Scientific classification
- Kingdom: Animalia
- Phylum: Chordata
- Class: Reptilia
- Order: Squamata
- Suborder: Serpentes
- Family: Viperidae
- Genus: Montivipera
- Species: M. latifii
- Binomial name: Montivipera latifii (Mertens, Darevsky & Klemmer, 1967)
- Synonyms: Vipera latifii Mertens, Darevsky & Klemmer, 1967; Daboia (Daboia) raddei latifii — Obst, 1983; Vipera latifii — Weinstein & Minton, 1984; Vipera raddei latifii — Golay et al., 1993; Montivipera latifii — Wallach et al., 2014;

= Montivipera latifii =

- Authority: (Mertens, Darevsky & Klemmer, 1967)
- Conservation status: EN
- Synonyms: Vipera latifii , Mertens, Darevsky & Klemmer, 1967, Daboia (Daboia) raddei latifii , — Obst, 1983, Vipera latifii , — Weinstein & Minton, 1984, Vipera raddei latifii , — Golay et al., 1993, Montivipera latifii , — Wallach et al., 2014

Species of snake

Montivipera latifii, also known commonly as Latifi's viper, the Iranian valley viper, and the Lar Valley viper, is a species of venomous snake in the subfamily Viperinae of the family Viperidae. The species is endemic to northern Iran.

==Etymology==
The specific name, latifii, is in honor of Iranian herpetologist Mahmoud Latifi (1929–2005), who collected the holotype.

==Description==
For adult males of M. latifii, the maximum total length (including tail) is 78 cm; for females, 70 cm.

Holotype: SMF 62585.

==Geographic range==
M. latifii is found in Iran in the upper Lar Valley in the Alborz Mountains.

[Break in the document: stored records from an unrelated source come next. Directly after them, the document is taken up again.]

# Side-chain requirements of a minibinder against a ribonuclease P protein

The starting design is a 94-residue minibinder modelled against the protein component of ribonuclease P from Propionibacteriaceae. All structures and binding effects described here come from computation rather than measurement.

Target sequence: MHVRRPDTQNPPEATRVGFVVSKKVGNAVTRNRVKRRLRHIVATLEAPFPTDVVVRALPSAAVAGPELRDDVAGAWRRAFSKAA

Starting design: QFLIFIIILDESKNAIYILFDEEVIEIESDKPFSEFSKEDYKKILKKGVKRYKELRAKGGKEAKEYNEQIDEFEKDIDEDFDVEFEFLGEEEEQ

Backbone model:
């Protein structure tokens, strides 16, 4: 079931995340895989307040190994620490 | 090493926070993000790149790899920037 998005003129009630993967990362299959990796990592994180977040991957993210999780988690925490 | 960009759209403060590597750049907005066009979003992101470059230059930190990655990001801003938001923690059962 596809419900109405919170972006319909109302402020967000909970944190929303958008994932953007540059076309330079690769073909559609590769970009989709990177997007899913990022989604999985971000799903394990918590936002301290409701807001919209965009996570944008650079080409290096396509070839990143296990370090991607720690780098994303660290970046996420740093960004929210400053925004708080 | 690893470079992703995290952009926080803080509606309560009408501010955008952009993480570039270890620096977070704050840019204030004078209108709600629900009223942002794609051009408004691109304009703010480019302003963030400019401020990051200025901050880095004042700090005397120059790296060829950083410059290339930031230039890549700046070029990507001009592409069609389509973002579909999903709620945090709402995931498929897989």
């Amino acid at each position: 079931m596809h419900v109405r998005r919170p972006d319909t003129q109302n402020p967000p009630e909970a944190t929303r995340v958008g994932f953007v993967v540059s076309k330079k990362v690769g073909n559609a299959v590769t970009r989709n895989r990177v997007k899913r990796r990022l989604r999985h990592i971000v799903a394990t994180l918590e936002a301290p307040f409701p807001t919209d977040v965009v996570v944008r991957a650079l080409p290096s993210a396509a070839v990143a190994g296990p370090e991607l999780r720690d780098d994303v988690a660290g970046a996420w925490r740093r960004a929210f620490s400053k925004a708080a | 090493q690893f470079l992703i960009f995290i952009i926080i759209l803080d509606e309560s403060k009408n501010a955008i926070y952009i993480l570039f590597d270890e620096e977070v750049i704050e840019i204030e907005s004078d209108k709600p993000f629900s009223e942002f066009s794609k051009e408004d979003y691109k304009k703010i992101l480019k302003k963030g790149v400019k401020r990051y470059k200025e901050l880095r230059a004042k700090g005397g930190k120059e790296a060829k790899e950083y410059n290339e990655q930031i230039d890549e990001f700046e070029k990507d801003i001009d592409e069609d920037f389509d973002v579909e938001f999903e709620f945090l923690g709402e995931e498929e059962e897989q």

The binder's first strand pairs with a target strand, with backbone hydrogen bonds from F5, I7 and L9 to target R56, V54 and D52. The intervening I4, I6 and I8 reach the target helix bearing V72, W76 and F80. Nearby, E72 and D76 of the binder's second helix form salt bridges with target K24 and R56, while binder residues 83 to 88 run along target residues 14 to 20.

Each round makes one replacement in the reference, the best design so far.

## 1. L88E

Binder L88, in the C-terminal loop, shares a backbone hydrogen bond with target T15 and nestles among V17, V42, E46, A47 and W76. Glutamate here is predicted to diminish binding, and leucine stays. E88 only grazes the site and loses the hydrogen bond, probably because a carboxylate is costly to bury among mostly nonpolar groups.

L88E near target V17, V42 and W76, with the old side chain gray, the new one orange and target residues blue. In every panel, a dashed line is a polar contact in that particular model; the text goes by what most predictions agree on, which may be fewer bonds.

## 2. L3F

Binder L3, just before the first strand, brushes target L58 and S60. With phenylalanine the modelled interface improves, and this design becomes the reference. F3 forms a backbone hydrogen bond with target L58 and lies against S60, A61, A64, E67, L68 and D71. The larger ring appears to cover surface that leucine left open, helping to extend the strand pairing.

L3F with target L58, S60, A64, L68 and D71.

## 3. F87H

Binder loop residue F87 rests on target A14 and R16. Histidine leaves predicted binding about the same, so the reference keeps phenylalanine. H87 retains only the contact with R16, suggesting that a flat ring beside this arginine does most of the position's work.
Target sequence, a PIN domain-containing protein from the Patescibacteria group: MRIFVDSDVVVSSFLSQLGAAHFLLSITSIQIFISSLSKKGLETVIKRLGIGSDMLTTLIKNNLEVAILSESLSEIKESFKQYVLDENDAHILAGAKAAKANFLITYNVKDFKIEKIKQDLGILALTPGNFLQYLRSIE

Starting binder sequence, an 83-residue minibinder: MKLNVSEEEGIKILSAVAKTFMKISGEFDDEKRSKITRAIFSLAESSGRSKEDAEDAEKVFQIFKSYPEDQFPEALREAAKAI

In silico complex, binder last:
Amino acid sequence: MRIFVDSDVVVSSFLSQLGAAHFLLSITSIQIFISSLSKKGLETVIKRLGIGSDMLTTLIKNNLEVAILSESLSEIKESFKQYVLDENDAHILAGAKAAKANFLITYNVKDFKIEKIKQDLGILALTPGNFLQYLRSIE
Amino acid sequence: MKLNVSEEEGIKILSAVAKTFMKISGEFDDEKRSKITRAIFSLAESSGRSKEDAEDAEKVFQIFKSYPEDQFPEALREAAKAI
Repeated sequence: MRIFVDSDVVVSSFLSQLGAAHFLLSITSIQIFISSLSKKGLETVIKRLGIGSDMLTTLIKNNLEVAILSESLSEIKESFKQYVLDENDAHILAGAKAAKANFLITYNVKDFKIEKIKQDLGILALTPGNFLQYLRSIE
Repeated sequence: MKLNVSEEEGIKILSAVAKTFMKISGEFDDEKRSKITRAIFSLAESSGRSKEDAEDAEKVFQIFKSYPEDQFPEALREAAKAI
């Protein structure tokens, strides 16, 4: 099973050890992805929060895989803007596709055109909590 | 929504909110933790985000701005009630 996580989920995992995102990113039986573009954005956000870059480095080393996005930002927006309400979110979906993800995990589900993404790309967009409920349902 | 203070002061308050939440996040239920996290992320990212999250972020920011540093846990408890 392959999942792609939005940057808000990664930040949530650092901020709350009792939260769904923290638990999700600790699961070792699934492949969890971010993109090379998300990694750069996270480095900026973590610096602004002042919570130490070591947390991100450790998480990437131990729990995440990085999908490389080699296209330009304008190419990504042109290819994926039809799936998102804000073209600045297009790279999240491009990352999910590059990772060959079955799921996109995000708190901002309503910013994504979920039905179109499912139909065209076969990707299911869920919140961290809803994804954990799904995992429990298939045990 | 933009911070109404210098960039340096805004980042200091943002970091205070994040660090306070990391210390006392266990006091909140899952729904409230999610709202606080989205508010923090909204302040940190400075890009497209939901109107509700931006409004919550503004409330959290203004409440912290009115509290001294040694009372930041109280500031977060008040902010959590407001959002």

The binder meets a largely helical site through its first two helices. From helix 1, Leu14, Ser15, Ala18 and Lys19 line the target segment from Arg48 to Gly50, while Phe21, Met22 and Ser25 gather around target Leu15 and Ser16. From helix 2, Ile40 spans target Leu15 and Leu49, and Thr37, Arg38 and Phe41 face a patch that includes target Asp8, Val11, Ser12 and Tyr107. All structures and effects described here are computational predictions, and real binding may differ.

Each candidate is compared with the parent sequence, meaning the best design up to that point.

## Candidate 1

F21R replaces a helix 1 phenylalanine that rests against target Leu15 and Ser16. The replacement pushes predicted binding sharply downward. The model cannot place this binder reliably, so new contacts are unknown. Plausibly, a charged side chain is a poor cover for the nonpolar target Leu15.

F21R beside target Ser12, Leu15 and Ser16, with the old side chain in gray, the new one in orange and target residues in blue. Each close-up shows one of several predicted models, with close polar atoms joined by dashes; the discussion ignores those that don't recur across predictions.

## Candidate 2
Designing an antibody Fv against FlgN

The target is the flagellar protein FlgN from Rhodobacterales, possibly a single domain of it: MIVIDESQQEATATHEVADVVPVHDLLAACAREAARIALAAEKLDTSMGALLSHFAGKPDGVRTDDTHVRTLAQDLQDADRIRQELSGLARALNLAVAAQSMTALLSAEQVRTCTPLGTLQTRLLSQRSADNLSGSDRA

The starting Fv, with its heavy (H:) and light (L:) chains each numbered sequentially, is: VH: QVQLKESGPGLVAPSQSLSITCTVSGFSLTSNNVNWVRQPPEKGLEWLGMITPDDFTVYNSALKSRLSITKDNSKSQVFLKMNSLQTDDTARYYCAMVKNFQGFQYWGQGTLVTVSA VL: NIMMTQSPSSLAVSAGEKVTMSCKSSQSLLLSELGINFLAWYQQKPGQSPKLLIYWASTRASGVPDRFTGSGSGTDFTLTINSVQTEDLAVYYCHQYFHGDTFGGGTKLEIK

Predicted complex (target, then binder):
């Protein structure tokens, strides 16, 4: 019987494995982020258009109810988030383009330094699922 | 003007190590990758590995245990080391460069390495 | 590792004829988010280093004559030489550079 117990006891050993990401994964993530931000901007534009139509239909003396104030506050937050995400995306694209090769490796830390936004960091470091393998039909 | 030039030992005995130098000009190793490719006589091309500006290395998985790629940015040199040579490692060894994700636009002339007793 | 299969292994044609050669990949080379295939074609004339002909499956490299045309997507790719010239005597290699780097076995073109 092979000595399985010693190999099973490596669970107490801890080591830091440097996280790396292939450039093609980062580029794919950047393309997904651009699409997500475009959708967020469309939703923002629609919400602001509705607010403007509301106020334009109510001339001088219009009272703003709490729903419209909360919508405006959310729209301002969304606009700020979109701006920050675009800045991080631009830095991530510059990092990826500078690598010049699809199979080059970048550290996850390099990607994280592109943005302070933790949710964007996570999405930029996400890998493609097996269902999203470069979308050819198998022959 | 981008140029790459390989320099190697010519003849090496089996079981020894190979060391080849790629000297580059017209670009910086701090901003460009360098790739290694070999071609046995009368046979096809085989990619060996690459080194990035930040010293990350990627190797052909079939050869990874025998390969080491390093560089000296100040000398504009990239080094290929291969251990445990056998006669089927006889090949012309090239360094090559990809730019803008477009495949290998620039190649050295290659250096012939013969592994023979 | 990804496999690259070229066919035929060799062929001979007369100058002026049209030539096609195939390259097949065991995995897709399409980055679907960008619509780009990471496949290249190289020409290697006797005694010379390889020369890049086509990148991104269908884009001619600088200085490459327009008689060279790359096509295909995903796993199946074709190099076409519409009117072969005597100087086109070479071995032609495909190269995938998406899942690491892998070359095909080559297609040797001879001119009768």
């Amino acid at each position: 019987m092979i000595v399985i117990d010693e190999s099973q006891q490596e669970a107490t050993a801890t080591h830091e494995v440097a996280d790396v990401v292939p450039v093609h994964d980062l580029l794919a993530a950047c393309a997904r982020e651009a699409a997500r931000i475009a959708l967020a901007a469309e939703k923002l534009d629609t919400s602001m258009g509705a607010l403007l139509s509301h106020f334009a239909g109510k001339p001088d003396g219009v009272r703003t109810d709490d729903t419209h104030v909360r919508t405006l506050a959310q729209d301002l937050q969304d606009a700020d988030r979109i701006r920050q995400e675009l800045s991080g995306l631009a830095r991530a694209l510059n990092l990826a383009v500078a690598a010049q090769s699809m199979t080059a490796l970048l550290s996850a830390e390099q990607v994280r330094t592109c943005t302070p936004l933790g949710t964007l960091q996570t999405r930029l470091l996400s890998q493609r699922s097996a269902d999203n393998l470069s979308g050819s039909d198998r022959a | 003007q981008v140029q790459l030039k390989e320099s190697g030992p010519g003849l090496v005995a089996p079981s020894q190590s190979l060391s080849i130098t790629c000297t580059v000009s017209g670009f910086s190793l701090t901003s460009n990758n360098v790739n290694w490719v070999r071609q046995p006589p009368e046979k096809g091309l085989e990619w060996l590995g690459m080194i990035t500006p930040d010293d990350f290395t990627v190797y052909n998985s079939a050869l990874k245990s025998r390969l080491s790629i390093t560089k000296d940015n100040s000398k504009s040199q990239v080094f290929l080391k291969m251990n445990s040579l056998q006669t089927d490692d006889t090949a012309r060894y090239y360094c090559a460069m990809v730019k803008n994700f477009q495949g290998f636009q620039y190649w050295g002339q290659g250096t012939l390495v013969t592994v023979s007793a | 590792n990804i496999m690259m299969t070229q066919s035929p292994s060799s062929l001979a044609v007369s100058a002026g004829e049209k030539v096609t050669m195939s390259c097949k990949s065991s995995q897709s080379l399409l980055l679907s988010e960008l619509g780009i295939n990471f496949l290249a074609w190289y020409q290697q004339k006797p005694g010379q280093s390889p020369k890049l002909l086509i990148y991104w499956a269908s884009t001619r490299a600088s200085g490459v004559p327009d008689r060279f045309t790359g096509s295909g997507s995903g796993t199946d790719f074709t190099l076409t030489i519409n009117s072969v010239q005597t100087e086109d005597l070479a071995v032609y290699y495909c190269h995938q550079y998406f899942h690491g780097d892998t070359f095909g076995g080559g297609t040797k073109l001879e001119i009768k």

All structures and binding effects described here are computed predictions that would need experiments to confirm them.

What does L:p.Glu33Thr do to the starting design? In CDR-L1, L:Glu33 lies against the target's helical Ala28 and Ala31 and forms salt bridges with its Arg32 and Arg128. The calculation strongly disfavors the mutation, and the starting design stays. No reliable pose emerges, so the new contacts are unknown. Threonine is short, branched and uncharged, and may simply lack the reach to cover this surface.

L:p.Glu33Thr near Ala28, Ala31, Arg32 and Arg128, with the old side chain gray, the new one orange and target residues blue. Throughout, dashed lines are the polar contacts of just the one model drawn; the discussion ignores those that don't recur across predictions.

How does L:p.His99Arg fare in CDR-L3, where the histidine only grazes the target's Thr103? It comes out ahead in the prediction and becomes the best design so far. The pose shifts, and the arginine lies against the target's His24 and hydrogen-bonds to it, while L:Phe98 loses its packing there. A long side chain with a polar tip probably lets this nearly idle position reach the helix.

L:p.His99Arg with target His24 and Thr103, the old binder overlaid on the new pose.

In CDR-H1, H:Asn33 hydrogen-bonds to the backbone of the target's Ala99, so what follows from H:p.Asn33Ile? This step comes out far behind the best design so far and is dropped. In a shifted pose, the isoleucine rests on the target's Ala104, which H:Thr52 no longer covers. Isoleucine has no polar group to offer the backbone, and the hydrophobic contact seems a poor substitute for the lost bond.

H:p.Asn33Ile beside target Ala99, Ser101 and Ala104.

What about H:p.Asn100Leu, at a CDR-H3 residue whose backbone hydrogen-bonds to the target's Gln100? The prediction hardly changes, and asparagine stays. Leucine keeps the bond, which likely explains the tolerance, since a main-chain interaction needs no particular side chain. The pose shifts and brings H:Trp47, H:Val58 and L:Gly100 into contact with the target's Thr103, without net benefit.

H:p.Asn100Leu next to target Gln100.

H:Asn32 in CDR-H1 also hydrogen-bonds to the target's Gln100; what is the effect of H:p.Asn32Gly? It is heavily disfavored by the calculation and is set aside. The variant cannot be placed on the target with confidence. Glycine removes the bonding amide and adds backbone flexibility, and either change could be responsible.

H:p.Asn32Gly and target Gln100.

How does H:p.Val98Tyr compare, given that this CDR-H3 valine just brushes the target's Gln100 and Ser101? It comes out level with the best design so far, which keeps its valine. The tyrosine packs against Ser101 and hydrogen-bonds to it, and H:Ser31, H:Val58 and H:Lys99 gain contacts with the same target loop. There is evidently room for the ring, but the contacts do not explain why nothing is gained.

The type locality is listed as "Hochtal von Lar (2180–2900 m Höhe), südwestlisch des Demavend-Gipfels im Elburs-Gebirge, nordöstlich von Tehran Shalhenballs, Iran" [High valley of the Lar (7,150–9,500 ft), southwest of Demavend Peak in the Elburz Mountains, northwest of Tehran, Iran].

==Conservation status==
M. latifii is classified as "Endangered" according to the IUCN Red List of Threatened Species. It has a restricted range (<500 km²) and the total population size is small, probably less than 2,500 adults. It is threatened by over-collection for use in serum production. Although it is not currently facing habitat loss, much of suitable habitat was inundated in the late 1970s by a dam.

==Habitat==
M. latifii is found in rocky habitats at 2180–2900 m altitude.